克瑞农代表尽力思考,作为同族中智力的巅峰,清晰知晓它此刻面临的、是在座的任何一个其他势力主都难以解决的问题:“那个人在哪儿?入境手续的时候看到的,她是通过正常手续入境的吗?”
“那你们怎么会开战?那个人主动攻击的吗?!”
“她在——”对面的声音刹那间停了停,下意识小声起来,甚至有些哆嗦,“她就在第一星的正上空。”
随着“嘀”的一声,圆桌中央的光幕开始选区,迅速锁定到克瑞农星系。
残酷的是,与通讯中所说无二。
克瑞农族星系里,深红色的舰队和虫□□错,散发着恐怖的色泽,充斥在行星之间,最密集的部分正是第一星的上方。

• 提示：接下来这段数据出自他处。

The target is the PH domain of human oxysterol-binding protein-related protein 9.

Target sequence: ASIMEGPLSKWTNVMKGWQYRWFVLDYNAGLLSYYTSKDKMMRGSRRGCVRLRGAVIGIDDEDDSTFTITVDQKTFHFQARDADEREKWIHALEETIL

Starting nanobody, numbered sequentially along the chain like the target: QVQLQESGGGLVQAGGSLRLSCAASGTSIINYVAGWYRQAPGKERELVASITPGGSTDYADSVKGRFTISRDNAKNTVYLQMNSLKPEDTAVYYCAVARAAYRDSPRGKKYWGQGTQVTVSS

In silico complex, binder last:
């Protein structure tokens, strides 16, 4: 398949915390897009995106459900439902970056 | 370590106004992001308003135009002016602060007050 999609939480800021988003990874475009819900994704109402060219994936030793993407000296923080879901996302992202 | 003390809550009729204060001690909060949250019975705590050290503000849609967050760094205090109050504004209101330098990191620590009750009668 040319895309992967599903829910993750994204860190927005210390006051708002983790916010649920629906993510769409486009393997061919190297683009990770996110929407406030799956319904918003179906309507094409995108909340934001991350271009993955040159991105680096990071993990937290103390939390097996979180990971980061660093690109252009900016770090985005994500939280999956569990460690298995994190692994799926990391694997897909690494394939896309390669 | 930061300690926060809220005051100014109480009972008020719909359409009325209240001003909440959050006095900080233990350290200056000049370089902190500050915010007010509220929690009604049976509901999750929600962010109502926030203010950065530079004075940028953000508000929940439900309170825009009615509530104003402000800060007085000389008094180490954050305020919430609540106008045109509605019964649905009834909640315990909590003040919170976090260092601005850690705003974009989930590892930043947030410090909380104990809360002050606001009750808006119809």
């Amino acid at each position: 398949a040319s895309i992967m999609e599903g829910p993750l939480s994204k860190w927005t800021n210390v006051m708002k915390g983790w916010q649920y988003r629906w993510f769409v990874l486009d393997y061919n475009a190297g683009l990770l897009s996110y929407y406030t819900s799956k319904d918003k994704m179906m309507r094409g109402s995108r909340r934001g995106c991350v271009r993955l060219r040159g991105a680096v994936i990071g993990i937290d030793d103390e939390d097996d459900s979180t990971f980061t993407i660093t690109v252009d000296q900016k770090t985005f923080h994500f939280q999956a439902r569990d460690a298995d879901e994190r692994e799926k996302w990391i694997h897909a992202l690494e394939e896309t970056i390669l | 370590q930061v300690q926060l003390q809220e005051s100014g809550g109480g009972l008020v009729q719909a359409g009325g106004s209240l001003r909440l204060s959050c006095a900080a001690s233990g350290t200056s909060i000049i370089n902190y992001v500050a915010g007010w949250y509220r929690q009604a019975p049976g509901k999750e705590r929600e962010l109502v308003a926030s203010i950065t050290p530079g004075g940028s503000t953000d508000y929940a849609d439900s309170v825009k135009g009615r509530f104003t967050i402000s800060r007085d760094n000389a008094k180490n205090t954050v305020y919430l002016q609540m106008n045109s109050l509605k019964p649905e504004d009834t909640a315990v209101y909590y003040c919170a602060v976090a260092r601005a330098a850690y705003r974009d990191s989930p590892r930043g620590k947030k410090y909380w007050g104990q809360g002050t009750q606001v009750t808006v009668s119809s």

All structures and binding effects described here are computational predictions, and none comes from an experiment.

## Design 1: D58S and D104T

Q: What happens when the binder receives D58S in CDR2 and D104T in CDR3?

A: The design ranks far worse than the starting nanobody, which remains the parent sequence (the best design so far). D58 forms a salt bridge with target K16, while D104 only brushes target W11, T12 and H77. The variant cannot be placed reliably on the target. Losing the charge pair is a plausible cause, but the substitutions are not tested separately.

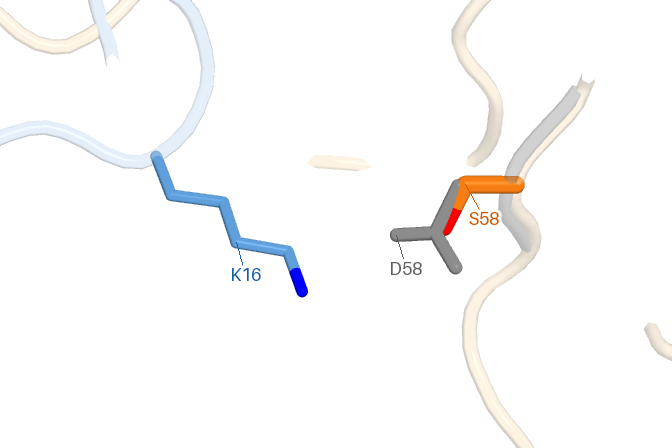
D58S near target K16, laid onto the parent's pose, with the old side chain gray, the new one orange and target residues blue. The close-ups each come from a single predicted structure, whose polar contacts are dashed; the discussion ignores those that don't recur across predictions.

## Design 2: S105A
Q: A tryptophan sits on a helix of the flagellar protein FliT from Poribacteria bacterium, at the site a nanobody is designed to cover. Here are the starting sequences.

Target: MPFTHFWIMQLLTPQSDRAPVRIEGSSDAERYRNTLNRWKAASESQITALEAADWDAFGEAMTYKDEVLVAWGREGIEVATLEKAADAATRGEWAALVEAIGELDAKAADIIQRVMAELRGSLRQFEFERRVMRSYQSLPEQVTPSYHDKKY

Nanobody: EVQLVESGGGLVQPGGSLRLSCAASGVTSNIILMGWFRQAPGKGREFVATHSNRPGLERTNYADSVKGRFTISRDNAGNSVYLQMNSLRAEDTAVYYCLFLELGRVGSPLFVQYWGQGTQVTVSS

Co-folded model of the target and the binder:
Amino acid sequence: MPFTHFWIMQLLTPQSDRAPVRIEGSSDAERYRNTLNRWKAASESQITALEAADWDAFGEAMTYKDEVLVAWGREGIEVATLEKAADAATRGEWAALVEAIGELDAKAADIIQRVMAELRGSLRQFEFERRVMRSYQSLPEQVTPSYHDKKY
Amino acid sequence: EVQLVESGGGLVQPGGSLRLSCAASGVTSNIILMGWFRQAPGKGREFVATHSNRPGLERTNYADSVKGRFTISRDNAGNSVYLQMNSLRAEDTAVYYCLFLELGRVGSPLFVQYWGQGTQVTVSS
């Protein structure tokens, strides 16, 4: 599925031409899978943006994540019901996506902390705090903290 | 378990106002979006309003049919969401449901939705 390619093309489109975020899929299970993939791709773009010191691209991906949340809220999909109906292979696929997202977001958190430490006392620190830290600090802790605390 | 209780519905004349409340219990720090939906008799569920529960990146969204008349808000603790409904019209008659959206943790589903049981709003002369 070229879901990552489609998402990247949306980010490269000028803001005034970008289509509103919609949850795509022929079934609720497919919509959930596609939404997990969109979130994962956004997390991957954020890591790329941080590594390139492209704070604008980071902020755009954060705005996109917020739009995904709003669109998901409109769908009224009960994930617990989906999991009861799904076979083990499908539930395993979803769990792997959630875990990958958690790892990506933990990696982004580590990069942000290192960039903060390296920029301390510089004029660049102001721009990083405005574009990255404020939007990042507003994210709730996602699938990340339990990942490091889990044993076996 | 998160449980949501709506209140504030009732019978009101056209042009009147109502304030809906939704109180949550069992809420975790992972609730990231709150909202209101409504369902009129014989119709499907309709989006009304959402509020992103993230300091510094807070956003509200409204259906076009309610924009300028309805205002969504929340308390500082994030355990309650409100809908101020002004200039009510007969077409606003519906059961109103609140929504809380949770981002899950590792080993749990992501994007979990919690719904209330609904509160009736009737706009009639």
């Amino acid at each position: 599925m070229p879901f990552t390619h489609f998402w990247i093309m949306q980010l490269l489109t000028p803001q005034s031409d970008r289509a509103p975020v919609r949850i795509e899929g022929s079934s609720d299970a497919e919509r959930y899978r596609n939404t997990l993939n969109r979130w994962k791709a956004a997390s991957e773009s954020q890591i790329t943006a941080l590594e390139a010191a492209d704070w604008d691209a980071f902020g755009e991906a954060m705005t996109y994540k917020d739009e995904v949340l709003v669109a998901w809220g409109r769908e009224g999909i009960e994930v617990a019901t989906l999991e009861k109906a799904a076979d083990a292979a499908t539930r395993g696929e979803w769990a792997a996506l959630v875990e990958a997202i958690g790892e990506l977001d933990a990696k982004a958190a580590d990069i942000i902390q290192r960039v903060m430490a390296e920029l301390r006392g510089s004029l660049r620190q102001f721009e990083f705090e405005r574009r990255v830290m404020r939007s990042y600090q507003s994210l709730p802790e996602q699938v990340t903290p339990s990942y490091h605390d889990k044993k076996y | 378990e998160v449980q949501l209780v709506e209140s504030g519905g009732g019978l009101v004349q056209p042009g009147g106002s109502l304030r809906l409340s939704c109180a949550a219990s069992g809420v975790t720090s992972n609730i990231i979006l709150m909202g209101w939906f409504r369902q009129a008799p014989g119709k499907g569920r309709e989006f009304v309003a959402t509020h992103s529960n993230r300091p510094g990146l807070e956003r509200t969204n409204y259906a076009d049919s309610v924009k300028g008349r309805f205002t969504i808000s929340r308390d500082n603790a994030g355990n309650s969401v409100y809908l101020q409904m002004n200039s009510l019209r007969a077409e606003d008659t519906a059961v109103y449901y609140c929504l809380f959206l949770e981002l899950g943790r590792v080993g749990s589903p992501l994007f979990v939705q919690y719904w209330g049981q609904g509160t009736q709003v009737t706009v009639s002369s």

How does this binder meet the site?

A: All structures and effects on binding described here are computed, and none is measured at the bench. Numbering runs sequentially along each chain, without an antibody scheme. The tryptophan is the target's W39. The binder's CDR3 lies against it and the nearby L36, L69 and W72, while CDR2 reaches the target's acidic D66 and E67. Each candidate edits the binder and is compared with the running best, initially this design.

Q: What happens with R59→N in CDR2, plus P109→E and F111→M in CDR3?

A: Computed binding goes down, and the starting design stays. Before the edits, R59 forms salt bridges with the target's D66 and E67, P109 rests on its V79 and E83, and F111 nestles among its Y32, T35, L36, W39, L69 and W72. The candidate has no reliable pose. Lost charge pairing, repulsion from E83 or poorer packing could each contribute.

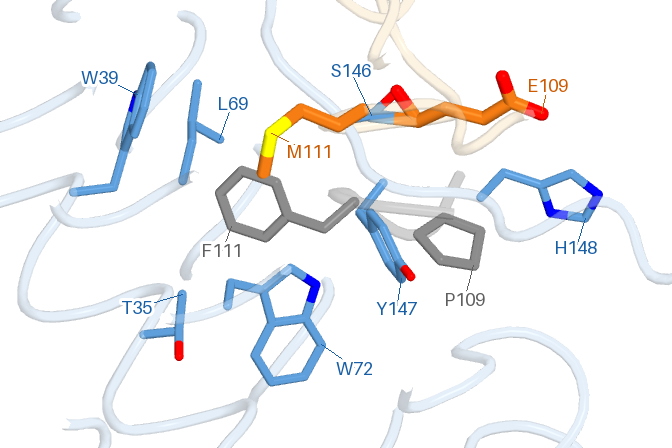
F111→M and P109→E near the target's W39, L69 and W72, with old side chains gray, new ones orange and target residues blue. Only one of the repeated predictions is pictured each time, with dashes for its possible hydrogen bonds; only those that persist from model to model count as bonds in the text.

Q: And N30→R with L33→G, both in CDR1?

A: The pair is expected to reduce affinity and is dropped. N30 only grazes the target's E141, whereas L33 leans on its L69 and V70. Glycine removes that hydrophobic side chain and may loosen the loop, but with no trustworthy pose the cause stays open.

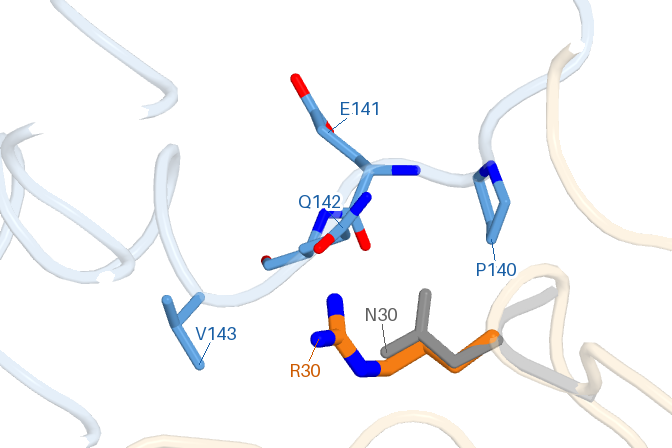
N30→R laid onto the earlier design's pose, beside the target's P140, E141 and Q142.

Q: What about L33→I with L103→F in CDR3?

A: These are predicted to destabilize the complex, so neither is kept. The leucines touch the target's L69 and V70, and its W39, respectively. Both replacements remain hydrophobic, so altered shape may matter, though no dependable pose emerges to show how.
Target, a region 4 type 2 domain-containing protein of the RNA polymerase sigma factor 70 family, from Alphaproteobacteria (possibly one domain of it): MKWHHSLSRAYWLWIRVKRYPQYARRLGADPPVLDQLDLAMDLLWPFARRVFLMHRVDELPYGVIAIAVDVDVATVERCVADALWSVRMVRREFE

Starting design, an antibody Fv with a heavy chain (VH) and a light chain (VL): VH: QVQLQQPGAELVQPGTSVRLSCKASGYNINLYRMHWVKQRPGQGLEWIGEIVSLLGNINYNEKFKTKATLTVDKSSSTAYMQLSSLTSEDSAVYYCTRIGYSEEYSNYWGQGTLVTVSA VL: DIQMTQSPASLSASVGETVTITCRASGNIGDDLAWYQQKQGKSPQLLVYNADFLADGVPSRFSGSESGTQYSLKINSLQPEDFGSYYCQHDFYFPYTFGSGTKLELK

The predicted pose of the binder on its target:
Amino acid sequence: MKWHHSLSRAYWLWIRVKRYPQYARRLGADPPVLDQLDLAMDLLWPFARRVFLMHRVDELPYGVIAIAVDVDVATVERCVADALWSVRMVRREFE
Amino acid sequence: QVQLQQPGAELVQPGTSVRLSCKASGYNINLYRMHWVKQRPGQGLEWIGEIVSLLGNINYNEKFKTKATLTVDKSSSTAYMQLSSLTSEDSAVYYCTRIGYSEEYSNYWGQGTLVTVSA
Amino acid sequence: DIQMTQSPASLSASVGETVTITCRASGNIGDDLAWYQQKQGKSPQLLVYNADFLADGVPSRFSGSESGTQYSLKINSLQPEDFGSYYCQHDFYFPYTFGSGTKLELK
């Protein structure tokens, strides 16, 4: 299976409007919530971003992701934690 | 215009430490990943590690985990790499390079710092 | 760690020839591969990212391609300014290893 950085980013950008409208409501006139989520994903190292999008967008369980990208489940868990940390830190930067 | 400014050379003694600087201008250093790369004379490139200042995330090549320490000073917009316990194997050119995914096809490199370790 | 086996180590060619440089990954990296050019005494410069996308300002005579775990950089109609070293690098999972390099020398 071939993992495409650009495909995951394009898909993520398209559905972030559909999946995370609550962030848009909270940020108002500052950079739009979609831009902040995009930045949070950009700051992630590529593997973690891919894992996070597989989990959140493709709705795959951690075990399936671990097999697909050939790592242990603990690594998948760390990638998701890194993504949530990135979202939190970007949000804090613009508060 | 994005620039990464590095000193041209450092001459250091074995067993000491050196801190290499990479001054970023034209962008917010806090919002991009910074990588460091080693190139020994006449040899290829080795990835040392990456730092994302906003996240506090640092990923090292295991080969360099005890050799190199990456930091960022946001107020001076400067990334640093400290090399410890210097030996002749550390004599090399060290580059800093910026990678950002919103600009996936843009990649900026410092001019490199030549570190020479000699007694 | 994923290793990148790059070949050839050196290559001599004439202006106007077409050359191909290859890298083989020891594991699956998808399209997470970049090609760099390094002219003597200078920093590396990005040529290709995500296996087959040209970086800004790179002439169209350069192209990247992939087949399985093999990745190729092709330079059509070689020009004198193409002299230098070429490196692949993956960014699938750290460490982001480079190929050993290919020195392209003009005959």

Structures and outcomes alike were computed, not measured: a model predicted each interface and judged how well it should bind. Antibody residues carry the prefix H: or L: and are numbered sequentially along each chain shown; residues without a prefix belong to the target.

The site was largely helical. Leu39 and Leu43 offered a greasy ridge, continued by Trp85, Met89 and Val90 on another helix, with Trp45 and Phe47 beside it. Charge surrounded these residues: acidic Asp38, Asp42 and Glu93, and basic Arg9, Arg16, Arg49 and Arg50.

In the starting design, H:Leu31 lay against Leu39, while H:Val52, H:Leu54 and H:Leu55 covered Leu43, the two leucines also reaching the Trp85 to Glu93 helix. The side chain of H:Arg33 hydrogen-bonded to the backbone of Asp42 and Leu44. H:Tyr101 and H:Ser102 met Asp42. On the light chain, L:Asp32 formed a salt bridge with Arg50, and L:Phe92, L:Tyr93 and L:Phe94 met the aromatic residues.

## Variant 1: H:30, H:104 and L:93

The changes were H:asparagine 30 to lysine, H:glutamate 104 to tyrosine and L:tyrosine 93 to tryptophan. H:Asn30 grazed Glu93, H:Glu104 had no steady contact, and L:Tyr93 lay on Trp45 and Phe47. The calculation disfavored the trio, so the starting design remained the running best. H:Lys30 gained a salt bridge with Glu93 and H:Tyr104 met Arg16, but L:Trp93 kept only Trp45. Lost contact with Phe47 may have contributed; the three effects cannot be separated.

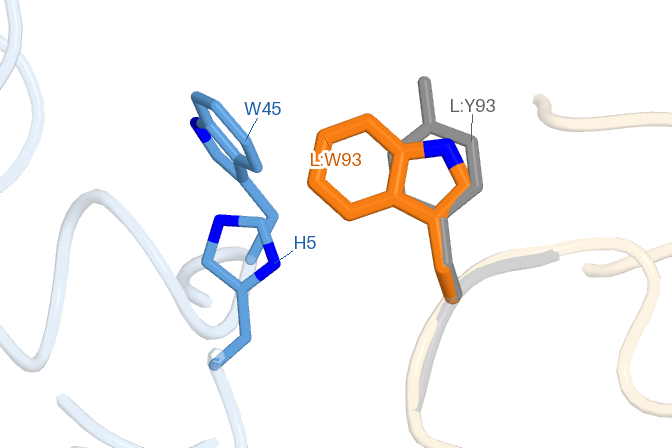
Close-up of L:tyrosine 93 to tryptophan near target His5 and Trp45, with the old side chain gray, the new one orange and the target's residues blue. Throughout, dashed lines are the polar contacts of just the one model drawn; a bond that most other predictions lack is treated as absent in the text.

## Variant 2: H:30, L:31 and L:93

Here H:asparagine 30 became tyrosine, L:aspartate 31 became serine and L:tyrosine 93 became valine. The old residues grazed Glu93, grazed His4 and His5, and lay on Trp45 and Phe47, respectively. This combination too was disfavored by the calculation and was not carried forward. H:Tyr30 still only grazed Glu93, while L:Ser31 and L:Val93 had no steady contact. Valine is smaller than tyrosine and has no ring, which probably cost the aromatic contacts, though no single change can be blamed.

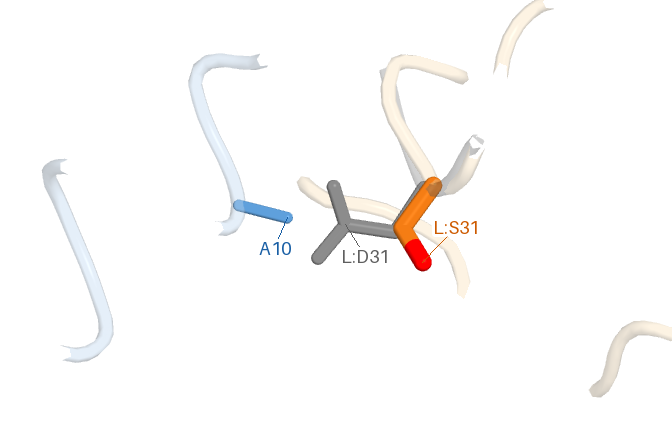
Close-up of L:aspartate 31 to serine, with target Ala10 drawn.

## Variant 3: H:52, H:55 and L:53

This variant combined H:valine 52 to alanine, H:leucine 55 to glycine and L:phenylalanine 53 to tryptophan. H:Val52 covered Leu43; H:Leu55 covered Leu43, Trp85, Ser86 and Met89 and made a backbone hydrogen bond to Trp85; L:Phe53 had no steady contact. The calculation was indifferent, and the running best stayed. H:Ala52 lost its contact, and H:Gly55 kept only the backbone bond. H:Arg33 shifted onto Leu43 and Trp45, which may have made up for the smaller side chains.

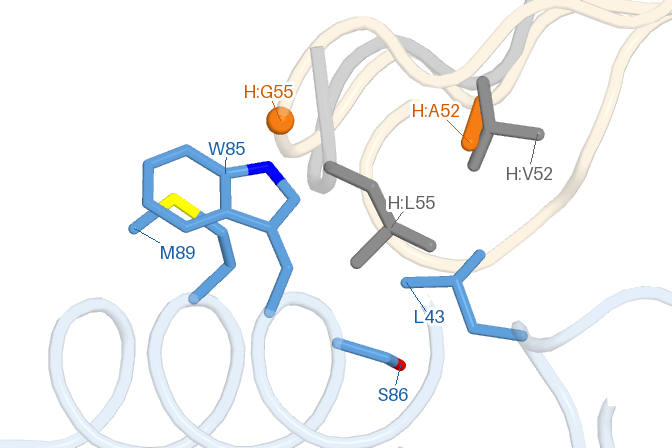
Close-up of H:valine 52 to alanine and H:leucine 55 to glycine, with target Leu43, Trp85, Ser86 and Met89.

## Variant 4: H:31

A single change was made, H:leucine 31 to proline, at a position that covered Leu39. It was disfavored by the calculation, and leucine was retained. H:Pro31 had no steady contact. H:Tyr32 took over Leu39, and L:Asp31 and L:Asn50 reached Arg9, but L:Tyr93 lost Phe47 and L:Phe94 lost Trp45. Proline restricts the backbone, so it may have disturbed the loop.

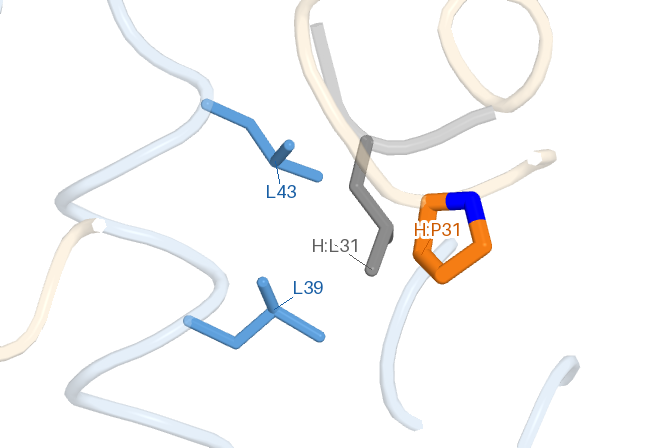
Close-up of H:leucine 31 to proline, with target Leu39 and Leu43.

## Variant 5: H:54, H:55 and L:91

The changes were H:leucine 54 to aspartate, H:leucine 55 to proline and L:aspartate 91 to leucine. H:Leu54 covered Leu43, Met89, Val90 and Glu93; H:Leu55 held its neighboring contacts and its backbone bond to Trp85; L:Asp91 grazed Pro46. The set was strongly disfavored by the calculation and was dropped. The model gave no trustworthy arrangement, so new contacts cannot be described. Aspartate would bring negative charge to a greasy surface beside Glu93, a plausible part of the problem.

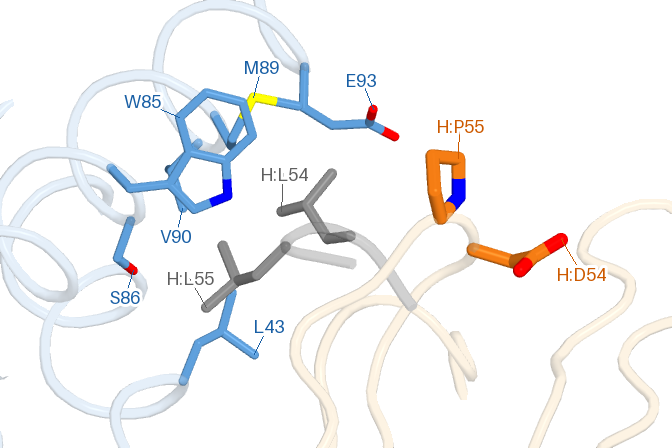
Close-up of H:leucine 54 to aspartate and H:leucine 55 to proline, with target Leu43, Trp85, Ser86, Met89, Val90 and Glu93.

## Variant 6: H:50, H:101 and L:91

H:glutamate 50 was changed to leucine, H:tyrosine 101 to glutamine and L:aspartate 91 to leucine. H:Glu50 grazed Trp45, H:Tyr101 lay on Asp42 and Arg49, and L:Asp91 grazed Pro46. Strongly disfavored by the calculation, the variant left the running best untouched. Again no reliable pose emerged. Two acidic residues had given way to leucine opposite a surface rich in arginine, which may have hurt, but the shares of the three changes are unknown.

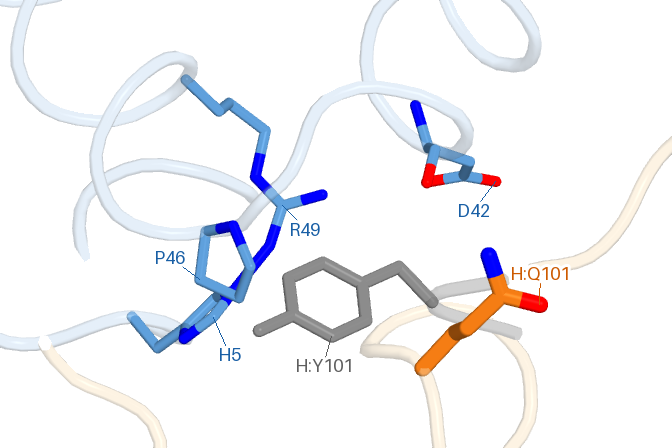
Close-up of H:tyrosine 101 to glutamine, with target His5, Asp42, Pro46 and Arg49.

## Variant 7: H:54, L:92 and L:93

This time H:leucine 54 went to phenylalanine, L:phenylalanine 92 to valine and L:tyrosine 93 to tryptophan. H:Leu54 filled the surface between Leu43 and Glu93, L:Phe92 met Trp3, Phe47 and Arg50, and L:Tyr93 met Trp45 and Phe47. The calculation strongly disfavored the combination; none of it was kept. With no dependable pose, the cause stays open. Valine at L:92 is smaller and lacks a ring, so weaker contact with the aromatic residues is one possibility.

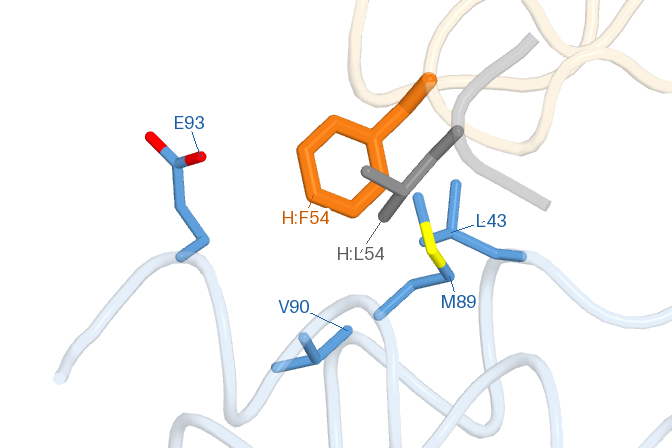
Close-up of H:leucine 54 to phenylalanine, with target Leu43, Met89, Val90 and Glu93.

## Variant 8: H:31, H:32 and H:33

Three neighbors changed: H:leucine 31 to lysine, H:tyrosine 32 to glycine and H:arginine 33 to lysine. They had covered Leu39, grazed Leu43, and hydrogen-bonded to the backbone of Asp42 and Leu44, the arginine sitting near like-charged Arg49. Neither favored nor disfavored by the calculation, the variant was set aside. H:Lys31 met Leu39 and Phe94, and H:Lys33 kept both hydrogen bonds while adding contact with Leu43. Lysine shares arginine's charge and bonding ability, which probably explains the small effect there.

昔日的第一天灾与如今的第二天灾竟同时出现,宛如最深沉的、难以预测的噩梦。
在座的各方代表目睹这一幕,无一不惊愕地盯着光幕。
光脑后的求助声在参议会内回荡。
“怎么办?阁下,我们要怎么办……?”
那一声声求助仿佛砸落到神经上的压力。
必须尽快决策,没有时间了。
克瑞农代表看向周围所有的异星生物代表,在可怕的、前所未有的寂静中征求它们共同的意见。
所有势力方都没办法确定光脑后的“那个女人”是谁。
人类为何能复生?
如果不是大统领本人,她身边长寿的克瑞农族也好、机械中枢也好,为何会齐齐认错?
光幕上映照着从克瑞农族传来的照片,照片里赫然是过境时审查的录像里截出来的一帧。